The book’s psychoanalytic dimension focuses on the West’s “desire to know” the Other. The veil frustrates this desire, hinting at something withheld. The unveiled body, in this schema, promises to satisfy that desire but never fully does, thus perpetuating the cycle of unveiling. Ghumkhor connects this to historical colonial narratives, such as French accounts of unveiling Algerian women, which framed the act as a civilising mission while revealing deeper anxieties about cultural boundaries and bodily control. Post-9/11, the Muslim woman has reappeared in Western politics as the embodiment of security concerns and human rights campaigns. This cycle of unveiling illustrates how the Muslim woman is less a subject in her own right than a stage on which the West rehearses its anxieties about modernity and civilization. Fears of terrorism and hopes of liberal salvation are simultaneously projected.

For readers not steeped in Lacan, Fanon, or Foucault, certain passages feel like a labyrinth. This is not insurmountable, but it means, as is its purpose, the book speaks more fluently to academics than to community organisers, imams, or ordinary Muslim women navigating hijab in daily life.

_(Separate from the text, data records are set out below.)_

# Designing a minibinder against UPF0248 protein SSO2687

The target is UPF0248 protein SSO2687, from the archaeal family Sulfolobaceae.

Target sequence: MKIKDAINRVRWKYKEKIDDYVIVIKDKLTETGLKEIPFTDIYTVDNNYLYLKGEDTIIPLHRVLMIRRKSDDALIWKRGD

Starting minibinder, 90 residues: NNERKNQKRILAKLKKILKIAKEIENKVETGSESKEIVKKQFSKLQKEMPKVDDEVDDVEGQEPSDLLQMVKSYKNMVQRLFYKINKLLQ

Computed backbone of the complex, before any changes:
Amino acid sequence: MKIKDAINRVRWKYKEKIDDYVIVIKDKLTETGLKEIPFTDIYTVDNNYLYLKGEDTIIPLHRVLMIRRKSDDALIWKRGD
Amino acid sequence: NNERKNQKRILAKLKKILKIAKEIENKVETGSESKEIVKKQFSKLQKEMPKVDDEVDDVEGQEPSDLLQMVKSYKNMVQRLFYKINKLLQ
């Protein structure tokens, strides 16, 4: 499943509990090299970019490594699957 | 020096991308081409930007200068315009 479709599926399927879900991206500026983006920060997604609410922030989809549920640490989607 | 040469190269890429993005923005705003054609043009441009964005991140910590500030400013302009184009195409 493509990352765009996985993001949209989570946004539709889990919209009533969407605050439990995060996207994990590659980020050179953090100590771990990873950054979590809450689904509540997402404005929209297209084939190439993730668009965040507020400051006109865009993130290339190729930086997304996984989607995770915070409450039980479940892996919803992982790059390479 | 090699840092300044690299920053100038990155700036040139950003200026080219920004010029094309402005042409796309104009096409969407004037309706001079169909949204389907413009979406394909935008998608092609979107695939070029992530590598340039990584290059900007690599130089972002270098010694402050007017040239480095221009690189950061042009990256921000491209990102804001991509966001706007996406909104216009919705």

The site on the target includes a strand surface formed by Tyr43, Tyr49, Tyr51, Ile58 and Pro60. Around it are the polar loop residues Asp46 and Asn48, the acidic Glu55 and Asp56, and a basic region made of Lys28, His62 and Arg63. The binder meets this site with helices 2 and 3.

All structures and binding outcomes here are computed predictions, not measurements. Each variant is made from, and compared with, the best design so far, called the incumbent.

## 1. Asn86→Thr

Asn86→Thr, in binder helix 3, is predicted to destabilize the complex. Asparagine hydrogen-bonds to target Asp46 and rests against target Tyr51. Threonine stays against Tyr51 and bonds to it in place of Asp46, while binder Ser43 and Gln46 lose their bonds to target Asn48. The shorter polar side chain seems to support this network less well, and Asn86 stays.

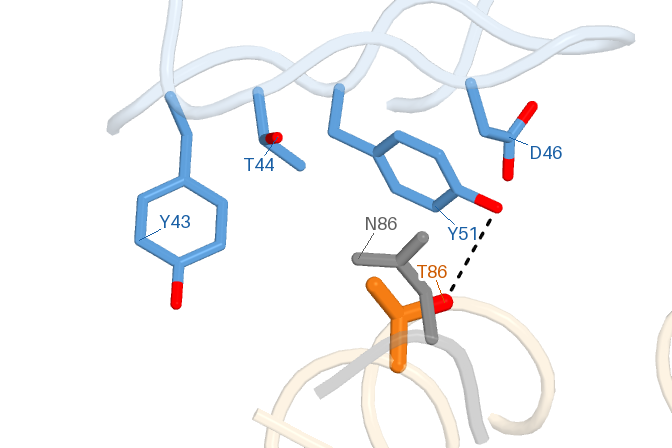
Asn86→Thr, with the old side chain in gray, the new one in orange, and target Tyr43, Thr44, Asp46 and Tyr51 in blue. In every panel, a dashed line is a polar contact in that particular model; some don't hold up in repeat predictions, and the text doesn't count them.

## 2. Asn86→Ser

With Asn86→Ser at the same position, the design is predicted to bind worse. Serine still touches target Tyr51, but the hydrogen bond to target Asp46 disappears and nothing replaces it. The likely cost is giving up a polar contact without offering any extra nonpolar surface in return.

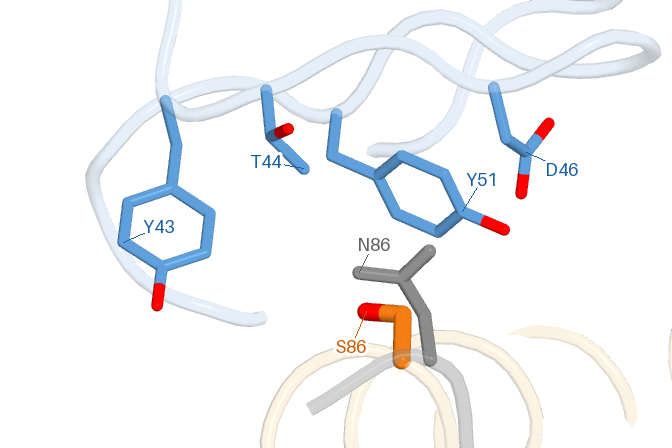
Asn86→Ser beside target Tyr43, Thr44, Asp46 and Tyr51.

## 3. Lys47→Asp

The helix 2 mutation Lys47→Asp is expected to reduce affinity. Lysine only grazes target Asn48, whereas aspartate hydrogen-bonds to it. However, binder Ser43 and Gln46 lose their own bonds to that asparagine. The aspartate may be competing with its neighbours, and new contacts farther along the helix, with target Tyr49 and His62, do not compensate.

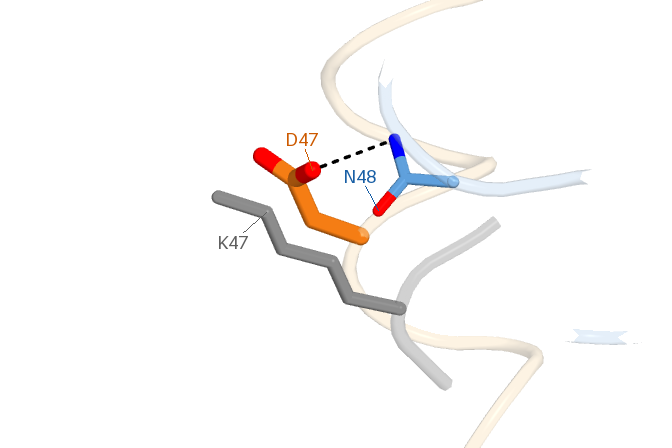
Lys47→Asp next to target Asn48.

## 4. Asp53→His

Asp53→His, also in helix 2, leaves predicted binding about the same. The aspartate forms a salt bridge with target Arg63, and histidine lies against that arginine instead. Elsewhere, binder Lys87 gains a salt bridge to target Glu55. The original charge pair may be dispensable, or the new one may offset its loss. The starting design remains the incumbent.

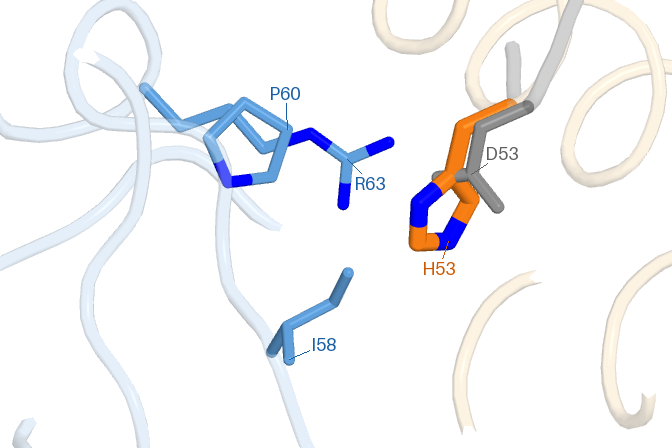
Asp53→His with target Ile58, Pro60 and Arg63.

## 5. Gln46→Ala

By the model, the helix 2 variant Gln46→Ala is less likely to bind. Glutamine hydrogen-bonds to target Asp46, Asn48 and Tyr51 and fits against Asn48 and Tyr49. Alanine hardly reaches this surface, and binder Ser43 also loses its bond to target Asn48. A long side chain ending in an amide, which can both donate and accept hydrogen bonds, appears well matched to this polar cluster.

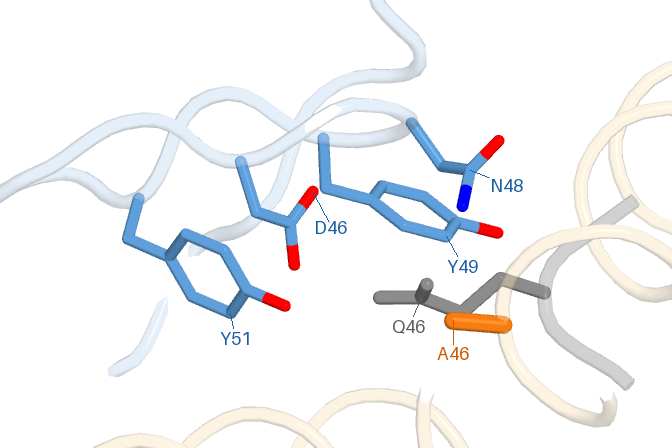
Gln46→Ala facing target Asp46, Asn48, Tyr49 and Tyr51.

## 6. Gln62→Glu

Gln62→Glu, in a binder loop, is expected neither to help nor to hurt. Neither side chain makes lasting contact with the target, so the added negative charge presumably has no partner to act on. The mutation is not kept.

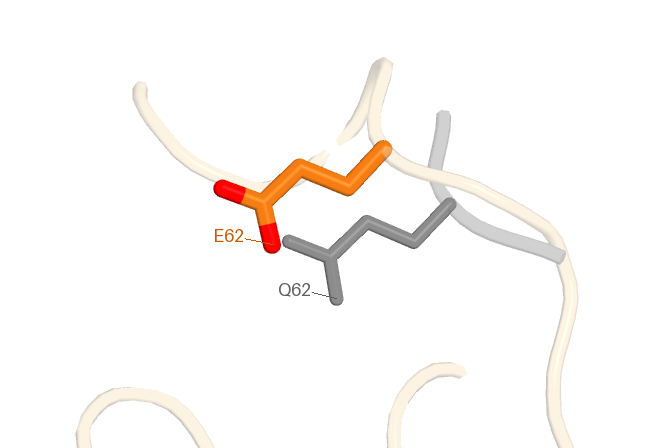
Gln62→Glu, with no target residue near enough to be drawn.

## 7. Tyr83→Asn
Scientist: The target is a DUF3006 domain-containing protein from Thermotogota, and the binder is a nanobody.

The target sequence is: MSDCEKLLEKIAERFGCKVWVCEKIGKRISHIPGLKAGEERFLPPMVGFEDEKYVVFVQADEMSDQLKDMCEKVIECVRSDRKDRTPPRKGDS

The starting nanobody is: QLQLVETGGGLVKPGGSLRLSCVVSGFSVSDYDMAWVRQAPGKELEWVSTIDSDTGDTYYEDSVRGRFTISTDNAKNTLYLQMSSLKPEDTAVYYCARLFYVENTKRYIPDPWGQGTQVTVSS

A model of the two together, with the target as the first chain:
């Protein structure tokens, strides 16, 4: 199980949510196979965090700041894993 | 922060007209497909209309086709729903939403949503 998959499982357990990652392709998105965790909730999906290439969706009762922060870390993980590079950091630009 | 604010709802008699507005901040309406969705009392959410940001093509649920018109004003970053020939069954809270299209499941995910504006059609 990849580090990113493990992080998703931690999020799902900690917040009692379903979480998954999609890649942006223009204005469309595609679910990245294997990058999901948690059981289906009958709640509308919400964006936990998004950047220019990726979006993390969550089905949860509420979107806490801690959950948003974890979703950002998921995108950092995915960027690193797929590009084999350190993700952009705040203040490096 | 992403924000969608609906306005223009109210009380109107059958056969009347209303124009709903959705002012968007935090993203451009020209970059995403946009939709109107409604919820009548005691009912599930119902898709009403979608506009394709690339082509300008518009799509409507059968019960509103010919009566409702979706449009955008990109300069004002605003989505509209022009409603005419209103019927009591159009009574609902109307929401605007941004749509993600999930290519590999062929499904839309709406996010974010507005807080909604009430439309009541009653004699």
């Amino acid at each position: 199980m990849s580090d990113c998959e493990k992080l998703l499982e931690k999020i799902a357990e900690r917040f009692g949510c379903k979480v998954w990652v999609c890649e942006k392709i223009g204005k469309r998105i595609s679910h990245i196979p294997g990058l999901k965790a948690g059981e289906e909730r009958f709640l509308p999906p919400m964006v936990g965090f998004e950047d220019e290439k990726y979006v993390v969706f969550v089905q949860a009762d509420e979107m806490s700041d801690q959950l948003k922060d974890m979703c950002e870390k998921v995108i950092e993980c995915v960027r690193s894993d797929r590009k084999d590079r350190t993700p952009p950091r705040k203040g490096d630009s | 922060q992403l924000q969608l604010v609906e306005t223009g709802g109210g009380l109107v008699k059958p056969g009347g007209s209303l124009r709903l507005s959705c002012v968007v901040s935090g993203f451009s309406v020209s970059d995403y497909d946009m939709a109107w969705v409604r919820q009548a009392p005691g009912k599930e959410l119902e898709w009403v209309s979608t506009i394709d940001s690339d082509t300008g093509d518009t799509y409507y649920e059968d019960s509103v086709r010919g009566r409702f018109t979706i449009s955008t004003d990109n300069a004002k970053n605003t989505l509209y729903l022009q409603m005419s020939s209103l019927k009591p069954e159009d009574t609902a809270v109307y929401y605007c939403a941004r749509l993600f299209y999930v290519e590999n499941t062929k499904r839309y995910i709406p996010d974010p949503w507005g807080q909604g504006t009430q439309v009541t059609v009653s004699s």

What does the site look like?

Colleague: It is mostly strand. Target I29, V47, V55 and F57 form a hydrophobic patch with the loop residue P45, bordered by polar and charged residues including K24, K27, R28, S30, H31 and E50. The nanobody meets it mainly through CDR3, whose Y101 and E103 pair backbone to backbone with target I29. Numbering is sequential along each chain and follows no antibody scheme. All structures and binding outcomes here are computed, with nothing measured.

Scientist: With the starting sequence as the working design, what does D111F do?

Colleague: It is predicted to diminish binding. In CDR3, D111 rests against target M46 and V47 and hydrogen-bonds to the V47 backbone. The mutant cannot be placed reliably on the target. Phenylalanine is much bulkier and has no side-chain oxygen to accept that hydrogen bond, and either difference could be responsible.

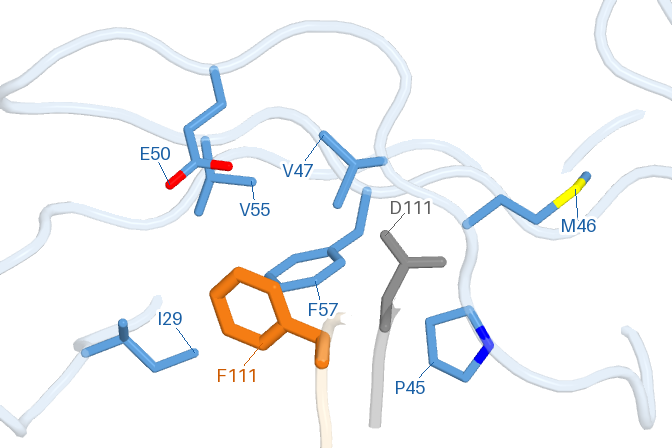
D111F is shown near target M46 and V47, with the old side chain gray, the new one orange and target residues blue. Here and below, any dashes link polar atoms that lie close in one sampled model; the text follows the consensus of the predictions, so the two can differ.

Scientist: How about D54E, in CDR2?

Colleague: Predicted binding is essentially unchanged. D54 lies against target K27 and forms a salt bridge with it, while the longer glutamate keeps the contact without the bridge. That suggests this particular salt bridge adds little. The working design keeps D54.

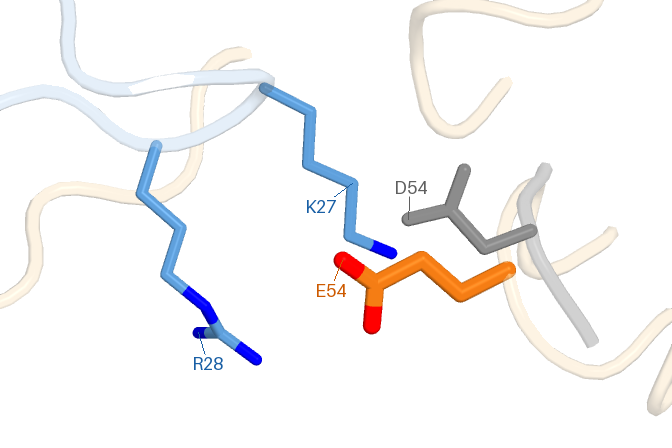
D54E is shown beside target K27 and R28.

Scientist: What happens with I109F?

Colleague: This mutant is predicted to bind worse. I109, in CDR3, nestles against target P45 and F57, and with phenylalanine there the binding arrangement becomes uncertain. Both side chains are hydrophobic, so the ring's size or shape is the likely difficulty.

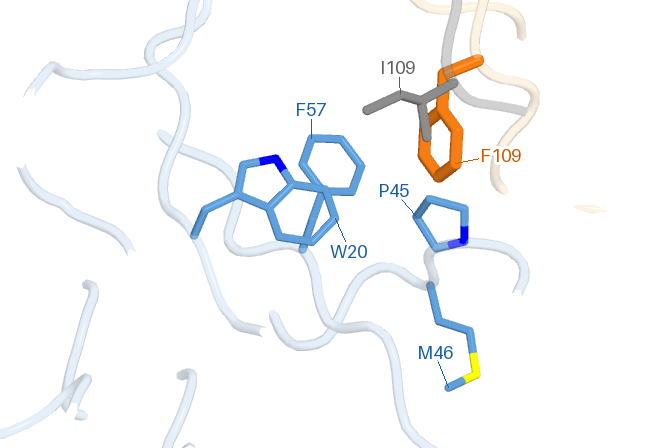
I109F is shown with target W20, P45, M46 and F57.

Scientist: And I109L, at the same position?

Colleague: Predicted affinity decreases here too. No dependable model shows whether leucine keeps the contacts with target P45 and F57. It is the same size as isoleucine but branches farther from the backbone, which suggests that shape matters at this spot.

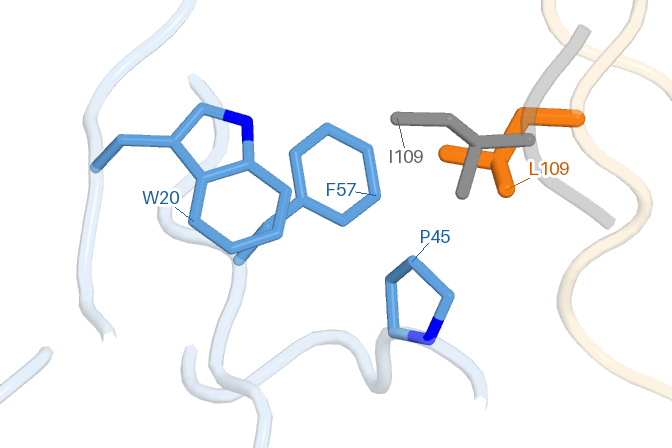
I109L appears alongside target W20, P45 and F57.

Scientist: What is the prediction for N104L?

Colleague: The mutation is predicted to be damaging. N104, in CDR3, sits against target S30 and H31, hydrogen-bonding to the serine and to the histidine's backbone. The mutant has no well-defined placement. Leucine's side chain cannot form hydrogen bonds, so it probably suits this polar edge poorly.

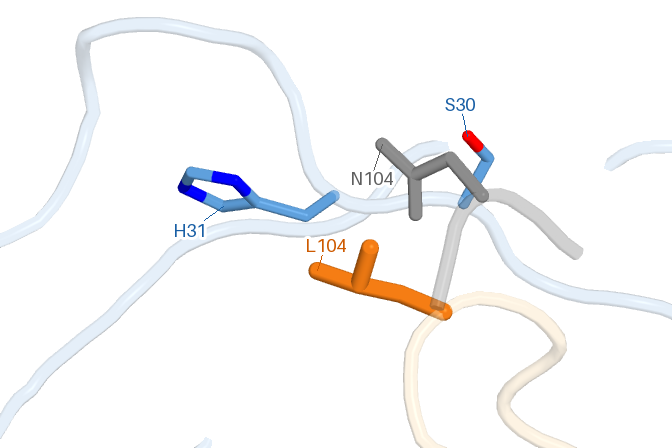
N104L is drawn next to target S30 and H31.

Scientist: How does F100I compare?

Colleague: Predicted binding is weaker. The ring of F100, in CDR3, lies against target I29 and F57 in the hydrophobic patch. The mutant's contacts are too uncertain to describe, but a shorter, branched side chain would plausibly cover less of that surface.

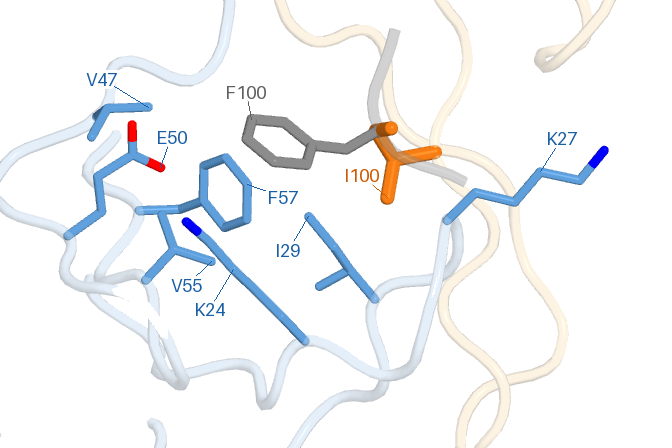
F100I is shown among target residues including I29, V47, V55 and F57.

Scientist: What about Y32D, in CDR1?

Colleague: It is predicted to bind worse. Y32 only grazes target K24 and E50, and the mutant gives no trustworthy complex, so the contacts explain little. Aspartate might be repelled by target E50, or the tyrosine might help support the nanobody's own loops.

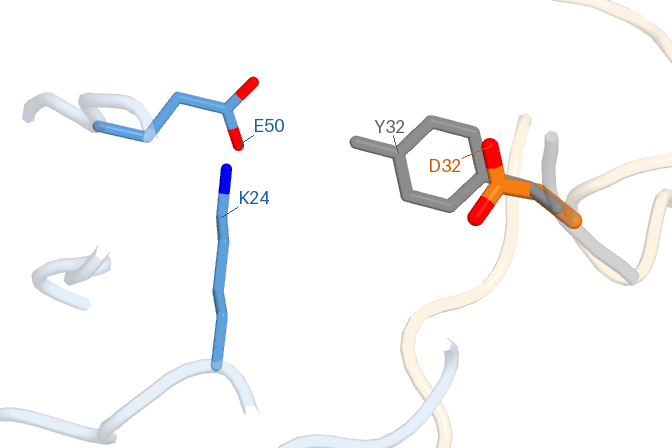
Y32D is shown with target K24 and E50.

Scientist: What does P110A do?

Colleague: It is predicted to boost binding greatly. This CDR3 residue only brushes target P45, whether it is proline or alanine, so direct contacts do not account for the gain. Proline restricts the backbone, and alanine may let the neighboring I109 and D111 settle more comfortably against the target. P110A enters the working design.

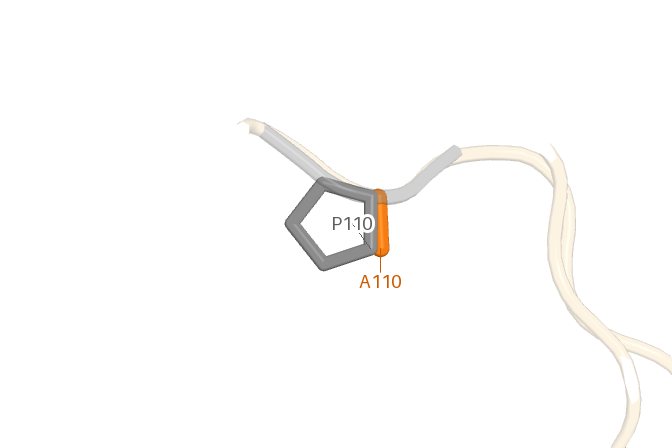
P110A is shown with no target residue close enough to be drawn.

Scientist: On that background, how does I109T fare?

Despite its theoretical density, Ghumkhor’s work offers valuable takeaways for our communities. The first is vigilance: when we answer the question “why do you veil?” we must be alert to the frameworks we are operating in. How and why do we choose certain language to couch our defenses in?

The second is refusing the false neutrality of the “default.” If the starting assumption is that hair-covering must be justified, then the conversation is already skewed. Our tradition understands hijab as a baseline of modesty. To debate hijab only in the realm of personal preference is to implicitly accept that the baseline as unveiled. Challenging that is not simply a matter of defending a practice; it is a matter of affirming a worldview in which divine command, not the Western gaze, sets the terms of normalcy.

Ghumkhor’s book is not light reading, but it is a serious and often incisive engagement with how the Muslimah’s body is politicised and narrated.